As novas condições envolviam a perda de cerca de 70% do valor de face dos títulos e o parcelamento da dívida em 30 anos. Porém investidores contrários à renegociação entraram com ações em tribunais internacionais.
– Credores como a Aurelius Capital Management e a NML Capital, do multimilionário Paul Singer, designados pelo governo argentino como "fundos abutres", entraram na Justiça dos EUA para exigir o pagamento integral da dívida. Em 2012, o juiz federal de Nova York, Thomas Griesa, deliberou que a Argentina cumprisse suas obrigações com os fundos, antes mesmo de efetuar o pagamento das parcelas renegociadas em 2005 e 2010.
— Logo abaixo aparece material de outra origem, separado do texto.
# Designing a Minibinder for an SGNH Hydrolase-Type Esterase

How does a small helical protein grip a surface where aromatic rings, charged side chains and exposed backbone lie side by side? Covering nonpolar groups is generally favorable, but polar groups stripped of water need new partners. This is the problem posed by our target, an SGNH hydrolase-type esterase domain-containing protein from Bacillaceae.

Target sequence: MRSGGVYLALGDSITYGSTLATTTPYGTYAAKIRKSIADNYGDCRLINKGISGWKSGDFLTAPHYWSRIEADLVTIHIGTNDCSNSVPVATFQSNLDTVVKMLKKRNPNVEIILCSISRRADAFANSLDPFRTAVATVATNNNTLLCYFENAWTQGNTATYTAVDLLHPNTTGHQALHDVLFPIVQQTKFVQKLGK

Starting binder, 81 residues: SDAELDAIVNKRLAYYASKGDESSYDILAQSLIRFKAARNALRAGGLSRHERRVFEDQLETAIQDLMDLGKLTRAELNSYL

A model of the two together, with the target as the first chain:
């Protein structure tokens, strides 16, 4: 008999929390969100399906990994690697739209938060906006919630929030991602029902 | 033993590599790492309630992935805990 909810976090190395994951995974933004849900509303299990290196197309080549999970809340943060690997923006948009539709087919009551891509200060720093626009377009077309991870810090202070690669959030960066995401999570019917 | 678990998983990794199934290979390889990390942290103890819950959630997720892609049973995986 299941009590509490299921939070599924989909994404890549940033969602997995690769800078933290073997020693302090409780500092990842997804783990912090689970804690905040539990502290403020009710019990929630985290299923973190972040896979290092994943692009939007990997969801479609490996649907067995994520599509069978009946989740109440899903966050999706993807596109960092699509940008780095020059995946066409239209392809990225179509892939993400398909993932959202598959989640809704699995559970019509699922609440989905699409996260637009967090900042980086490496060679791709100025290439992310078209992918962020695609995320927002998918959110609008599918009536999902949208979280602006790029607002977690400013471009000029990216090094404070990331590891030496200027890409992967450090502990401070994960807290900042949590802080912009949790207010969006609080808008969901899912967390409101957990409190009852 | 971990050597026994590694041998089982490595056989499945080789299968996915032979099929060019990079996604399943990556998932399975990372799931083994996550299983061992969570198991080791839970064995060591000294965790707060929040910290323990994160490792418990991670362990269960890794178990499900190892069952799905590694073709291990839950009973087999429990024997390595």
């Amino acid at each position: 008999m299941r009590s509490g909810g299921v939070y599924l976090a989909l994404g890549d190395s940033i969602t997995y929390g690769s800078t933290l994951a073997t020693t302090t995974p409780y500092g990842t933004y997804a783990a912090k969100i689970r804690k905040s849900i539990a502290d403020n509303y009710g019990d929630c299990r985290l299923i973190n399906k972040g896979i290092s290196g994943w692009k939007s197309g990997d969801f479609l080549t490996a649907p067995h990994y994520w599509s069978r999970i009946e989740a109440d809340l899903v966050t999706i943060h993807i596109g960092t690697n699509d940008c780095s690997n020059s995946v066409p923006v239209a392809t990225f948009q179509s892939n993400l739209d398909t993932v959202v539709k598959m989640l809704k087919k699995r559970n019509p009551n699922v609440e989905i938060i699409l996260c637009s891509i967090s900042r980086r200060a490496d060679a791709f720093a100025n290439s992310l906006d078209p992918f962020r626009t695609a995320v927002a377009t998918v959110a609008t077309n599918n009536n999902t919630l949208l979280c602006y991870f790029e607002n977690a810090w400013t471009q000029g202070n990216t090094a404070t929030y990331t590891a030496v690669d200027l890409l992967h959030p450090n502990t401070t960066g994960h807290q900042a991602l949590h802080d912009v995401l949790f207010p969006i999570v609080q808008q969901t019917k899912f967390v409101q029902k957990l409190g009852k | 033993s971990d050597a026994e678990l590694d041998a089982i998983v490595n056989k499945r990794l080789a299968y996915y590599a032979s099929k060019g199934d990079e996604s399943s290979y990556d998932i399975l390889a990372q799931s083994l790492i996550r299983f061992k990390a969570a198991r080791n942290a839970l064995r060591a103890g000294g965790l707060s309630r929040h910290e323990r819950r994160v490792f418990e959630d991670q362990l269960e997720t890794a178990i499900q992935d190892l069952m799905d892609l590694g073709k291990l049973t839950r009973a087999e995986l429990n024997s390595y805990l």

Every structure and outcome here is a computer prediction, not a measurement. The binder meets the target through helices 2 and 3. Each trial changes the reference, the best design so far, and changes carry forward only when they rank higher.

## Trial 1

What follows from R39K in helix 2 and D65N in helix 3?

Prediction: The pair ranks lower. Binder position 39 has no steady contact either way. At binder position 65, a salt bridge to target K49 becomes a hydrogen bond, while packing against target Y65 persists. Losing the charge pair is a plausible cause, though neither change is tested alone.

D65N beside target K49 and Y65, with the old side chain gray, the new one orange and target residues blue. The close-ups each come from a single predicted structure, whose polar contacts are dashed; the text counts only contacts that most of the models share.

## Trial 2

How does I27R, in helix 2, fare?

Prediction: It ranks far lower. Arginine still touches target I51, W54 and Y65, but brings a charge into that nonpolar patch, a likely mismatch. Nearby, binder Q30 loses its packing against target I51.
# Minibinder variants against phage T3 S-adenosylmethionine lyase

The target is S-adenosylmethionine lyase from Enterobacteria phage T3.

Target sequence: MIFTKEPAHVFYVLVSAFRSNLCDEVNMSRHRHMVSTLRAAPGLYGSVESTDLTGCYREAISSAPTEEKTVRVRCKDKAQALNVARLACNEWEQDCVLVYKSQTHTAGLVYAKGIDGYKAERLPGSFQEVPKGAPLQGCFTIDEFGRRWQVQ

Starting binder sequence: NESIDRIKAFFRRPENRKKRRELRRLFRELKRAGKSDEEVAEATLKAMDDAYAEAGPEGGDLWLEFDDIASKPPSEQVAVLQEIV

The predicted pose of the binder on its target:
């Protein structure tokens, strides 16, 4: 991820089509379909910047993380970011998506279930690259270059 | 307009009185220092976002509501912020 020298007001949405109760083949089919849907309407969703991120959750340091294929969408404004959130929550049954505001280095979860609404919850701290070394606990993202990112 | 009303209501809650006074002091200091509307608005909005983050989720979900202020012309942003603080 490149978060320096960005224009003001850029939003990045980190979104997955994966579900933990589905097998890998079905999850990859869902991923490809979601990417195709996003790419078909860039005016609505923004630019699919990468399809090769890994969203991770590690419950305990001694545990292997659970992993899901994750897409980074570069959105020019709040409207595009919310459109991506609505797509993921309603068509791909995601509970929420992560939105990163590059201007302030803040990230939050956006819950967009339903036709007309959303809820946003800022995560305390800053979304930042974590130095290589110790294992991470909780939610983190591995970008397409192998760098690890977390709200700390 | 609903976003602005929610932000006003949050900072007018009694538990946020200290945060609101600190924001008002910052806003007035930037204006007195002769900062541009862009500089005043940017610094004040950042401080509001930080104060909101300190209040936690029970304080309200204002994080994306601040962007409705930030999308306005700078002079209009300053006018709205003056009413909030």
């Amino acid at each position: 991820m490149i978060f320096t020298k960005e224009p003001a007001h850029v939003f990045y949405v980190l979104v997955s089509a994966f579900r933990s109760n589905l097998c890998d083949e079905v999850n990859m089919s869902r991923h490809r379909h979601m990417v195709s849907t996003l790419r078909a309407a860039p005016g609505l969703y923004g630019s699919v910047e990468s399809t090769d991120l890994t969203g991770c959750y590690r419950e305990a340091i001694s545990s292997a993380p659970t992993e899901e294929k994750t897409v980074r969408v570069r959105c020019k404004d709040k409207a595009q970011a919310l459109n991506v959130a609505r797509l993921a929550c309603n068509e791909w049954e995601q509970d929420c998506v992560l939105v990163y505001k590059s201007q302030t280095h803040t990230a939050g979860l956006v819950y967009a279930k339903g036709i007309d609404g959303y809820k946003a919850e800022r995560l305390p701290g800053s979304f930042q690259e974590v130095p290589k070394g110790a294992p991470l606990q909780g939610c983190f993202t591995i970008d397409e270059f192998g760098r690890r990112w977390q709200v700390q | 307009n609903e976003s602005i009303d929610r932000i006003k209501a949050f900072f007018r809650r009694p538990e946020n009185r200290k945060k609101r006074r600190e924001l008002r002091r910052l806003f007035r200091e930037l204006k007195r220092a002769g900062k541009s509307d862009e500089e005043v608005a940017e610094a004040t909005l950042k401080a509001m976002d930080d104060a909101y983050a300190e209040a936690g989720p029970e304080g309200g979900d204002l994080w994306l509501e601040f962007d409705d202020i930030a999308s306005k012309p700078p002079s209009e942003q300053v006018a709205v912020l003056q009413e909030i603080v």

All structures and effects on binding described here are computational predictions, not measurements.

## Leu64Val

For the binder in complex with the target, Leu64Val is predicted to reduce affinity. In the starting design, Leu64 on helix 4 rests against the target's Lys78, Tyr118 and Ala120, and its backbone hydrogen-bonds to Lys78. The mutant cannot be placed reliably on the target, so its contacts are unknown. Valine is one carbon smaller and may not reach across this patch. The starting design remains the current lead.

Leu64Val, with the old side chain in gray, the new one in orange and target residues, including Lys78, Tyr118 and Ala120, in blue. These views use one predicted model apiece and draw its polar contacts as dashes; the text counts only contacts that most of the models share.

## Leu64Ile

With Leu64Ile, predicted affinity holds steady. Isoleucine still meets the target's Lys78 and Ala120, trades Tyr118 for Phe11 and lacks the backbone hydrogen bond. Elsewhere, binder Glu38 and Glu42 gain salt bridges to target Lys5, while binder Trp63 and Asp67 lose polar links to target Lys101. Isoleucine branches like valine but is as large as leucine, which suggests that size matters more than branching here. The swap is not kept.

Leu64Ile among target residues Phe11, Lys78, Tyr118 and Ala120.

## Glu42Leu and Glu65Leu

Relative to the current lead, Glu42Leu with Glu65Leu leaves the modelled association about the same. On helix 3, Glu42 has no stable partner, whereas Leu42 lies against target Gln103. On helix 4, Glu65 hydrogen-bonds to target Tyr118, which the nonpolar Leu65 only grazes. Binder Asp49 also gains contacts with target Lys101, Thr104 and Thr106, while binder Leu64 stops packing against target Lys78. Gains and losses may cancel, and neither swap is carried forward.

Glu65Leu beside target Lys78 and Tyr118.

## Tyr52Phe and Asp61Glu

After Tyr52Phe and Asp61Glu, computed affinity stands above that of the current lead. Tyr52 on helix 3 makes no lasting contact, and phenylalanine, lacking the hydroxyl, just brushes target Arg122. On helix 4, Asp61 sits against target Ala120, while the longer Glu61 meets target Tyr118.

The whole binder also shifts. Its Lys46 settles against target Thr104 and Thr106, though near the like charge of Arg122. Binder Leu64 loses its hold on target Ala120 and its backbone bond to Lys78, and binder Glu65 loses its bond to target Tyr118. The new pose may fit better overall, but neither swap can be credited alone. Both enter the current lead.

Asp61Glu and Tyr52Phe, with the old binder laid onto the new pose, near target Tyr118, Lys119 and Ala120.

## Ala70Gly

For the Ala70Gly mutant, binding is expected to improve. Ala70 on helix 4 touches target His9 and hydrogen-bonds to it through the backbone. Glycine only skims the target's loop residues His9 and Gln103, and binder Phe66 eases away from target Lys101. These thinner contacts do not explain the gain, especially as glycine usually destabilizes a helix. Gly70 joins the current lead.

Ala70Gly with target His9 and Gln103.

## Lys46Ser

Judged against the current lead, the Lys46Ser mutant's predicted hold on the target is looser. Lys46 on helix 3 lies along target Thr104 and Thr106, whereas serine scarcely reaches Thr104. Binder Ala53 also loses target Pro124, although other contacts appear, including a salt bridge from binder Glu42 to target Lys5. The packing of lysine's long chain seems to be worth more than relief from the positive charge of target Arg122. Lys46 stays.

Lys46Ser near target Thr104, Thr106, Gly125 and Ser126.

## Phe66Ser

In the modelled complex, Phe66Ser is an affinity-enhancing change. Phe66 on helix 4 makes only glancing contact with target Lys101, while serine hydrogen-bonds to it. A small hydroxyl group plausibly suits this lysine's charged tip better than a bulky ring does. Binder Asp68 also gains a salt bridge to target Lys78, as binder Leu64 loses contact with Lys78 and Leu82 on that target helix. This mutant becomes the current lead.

A Argentina recorreu e, em agosto de 2013, o Tribunal de Apelações de Nova York ratificou a sentença da primeira instância, condenando a ré a pagar aos fundos de risco a dívida referente à moratória de 2001. A Argentina recorreu, então, à Suprema Corte dos Estados Unidos.
– Em decisão final, a Suprema Corte dos EUA rejeitou na segunda-feira (16/06) um recurso do país contra o pagamento de 1,3 bilhão de dólares em títulos públicos dos "fundos abutres". A intervenção da Justiça americana nas contas da Argentina se deve ao fato de os EUA terem sido escolhidos como jurisdição para os bônus lançados após a renegociação da dívida, e, também, por o pagamento ser realizado por bancos americanos.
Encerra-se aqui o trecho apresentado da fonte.